Molecular Evolution & Machine Learning


Patterns of coevolving amino acids unveil structural and dynamical domains
Daniele Granata, Luca Ponzoni, Cristian Micheletti, and Vincenzo Carnevale
PNAS, 114(50), E10612-E10621, 2017

Patterns of interacting amino acids are so preserved within protein families that the sole analysis of evolutionary comutations can identify pairs of contacting residues. It is also known that evolution conserves functional dynamics, i.e., the concerted motion or displacement of large protein regions or domains. Is it, therefore, possible to use a pure sequence-based analysis to identify these dynamical domains? To address this question, we introduce here a general coevolutionary coupling analysis strategy and apply it to a curated sequence database of hundreds of protein families. For most families, the sequence-based method partitions amino acids into a few clusters. When viewed in the context of the native structure, these clusters have the signature characteristics of viable protein domains: They are spatially separated but individually compact. They have a direct functional bearing too, as shown for various reference cases. We conclude that even large-scale structural and functionally related properties can be recovered from inference methods applied to evolutionary-related sequences.

Accurate estimation of the intrinsic dimension using graph distances
Daniele Granata and Vincenzo Carnevale
Scientific Reports, 6, 31377, 2016

The collective behavior of a large number of degrees of freedom can be often described by a handful of variables. This observation justifies the use of dimensionality reduction approaches to model complex systems and motivates the search for a small set of relevant “collective” variables. Here, we analyze this issue by focusing on the optimal number of variable needed to capture the salient features of a generic dataset and develop a novel estimator for the intrinsic dimension (ID). By approximating geodesics with minimum distance paths on a graph, we analyze the distribution of pairwise distances around the maximum and exploit its dependency on the dimensionality to obtain an ID estimate. We show that the estimator does not depend on the shape of the intrinsic manifold and is highly accurate, even for exceedingly small sample sizes. We apply the method to several relevant datasets from image recognition databases and protein multiple sequence alignments and discuss possible interpretations for the estimated dimension in light of the correlations among input variables and of the information content of the dataset.

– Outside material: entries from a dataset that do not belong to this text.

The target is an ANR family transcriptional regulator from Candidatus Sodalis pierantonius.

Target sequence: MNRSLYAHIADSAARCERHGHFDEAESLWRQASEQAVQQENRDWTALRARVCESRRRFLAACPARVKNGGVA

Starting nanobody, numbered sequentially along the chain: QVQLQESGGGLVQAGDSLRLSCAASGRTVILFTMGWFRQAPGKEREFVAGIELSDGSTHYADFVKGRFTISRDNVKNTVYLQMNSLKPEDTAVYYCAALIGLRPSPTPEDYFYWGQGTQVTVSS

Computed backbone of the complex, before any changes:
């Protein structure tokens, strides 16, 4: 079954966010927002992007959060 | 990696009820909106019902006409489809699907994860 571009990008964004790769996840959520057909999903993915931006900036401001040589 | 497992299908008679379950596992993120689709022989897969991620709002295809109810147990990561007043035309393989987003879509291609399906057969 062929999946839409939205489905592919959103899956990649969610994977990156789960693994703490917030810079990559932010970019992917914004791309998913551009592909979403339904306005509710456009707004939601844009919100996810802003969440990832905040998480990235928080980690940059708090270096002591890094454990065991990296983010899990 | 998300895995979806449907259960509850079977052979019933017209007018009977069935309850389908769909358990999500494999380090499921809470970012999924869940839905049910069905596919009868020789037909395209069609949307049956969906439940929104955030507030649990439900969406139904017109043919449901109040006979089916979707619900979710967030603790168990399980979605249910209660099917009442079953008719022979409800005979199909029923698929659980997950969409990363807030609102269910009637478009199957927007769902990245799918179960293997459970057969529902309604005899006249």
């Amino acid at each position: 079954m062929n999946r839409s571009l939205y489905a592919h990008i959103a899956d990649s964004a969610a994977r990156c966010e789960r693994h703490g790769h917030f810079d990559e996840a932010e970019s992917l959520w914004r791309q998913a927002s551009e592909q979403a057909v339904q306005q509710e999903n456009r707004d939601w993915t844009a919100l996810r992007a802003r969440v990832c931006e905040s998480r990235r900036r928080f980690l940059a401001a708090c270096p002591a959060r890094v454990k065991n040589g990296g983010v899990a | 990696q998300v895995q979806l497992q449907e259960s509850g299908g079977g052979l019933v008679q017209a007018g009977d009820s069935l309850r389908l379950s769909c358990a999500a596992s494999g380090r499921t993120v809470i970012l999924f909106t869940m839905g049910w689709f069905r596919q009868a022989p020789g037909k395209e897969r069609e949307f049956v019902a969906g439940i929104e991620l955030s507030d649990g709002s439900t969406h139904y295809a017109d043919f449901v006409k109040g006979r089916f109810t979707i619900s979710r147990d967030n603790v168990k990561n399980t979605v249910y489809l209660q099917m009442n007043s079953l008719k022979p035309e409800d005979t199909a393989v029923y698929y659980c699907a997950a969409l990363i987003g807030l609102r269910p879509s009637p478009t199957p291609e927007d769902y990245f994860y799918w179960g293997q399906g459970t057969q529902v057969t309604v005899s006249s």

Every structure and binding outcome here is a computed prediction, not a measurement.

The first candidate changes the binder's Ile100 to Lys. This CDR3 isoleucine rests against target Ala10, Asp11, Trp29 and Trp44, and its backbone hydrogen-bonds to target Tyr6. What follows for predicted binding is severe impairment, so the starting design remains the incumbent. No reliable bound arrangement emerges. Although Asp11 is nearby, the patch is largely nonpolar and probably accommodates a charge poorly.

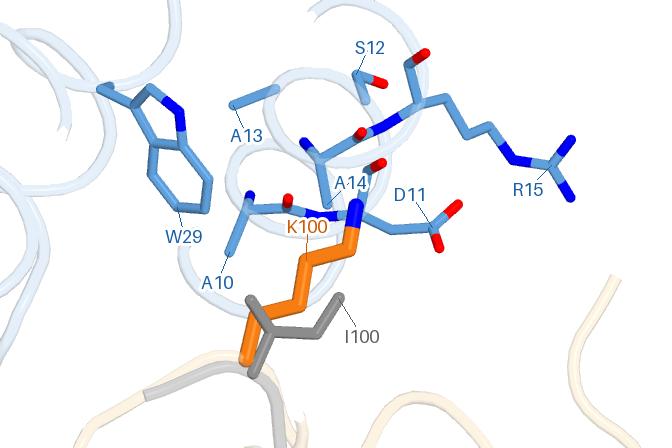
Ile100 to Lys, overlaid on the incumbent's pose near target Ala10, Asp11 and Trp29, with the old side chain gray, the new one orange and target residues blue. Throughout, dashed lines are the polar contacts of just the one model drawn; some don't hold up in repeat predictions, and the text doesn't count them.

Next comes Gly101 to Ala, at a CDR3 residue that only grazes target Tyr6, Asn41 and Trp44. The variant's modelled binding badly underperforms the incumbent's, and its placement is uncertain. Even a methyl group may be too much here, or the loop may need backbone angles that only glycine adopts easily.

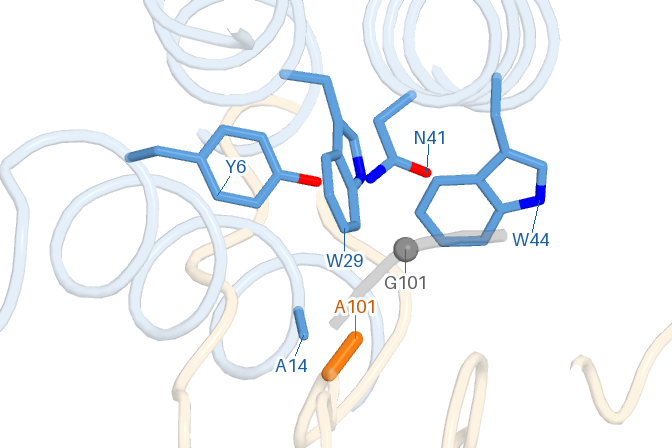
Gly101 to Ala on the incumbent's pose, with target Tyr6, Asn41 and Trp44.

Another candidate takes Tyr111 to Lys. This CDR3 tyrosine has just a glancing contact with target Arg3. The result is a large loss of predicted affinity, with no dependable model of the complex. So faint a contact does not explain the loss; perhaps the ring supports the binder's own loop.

Generative capacity of probabilistic protein sequence models
Francisco McGee, Quentin Novinger, Ronald Levy, Vincenzo Carnevale, and Allan Haldane
arXiv preprint, arXiv:2012.02296, 2020

Potts models and variational autoencoders (VAEs) have recently gained popularity as generative protein sequence models (GPSMs) to explore fitness landscapes and predict the effect of mutations. Despite encouraging results, quantitative characterization and comparison of GPSM-generated probability distributions is still lacking. It is currently unclear whether GPSMs can faithfully reproduce the complex multi-residue mutation patterns observed in natural sequences arising due to epistasis. We develop a set of sequence statistics to assess the "generative capacity" of three GPSMs of recent interest: the pairwise Potts Hamiltonian, the VAE, and the site-independent model, using natural and synthetic datasets. We show that the generative capacity of the Potts Hamiltonian model is the largest, in that the higher order mutational statistics generated by the model agree with those observed for natural sequences. In contrast, we show that the VAE's generative capacity lies between the pairwise Potts and site-independent models. Importantly, our work measures GPSM generative capacity in terms of higher-order sequence covariation statistics which we have developed, and provides a new framework for evaluating and interpreting GPSM accuracy that emphasizes the role of epistasis.

Comparative sequence analysis suggests a conserved gating mechanism for TRP channels
Eugene Palovcak, Lucie Delemotte, Michael Klein, and Vincenzo Carnevale
The Journal of General Physiology, 146(1), 37-50, 2015

The transient receptor potential (TRP) channel superfamily plays a central role in transducing diverse sensory stimuli in eukaryotes. Although dissimilar in sequence and domain organization, all known TRP channels act as polymodal cellular sensors and form tetrameric assemblies similar to those of their distant relatives, the voltage- gated potassium (Kv) channels. Here, we investigated the related questions of whether the allosteric mechanism underlying polymodal gating is common to all TRP channels, and how this mechanism differs from that underpinning Kv channel voltage sensitivity. To provide insight into these questions, we performed comparative sequence analysis on large, comprehensive ensembles of TRP and Kv channel sequences, contextualizing the patterns of conservation and correlation observed in the TRP channel sequences in light of the well-studied Kv channels. We report sequence features that are specific to TRP channels and, based on insight from recent TRPV1 structures, we suggest a model of TRP channel gating that differs substantially from the one mediating voltage sensitivity in Kv channels. The common mechanism underlying polymodal gating involves the displacement of a defect in the H-bond network of S6 that changes the orientation of the pore-lining residues at the hydrophobic gate.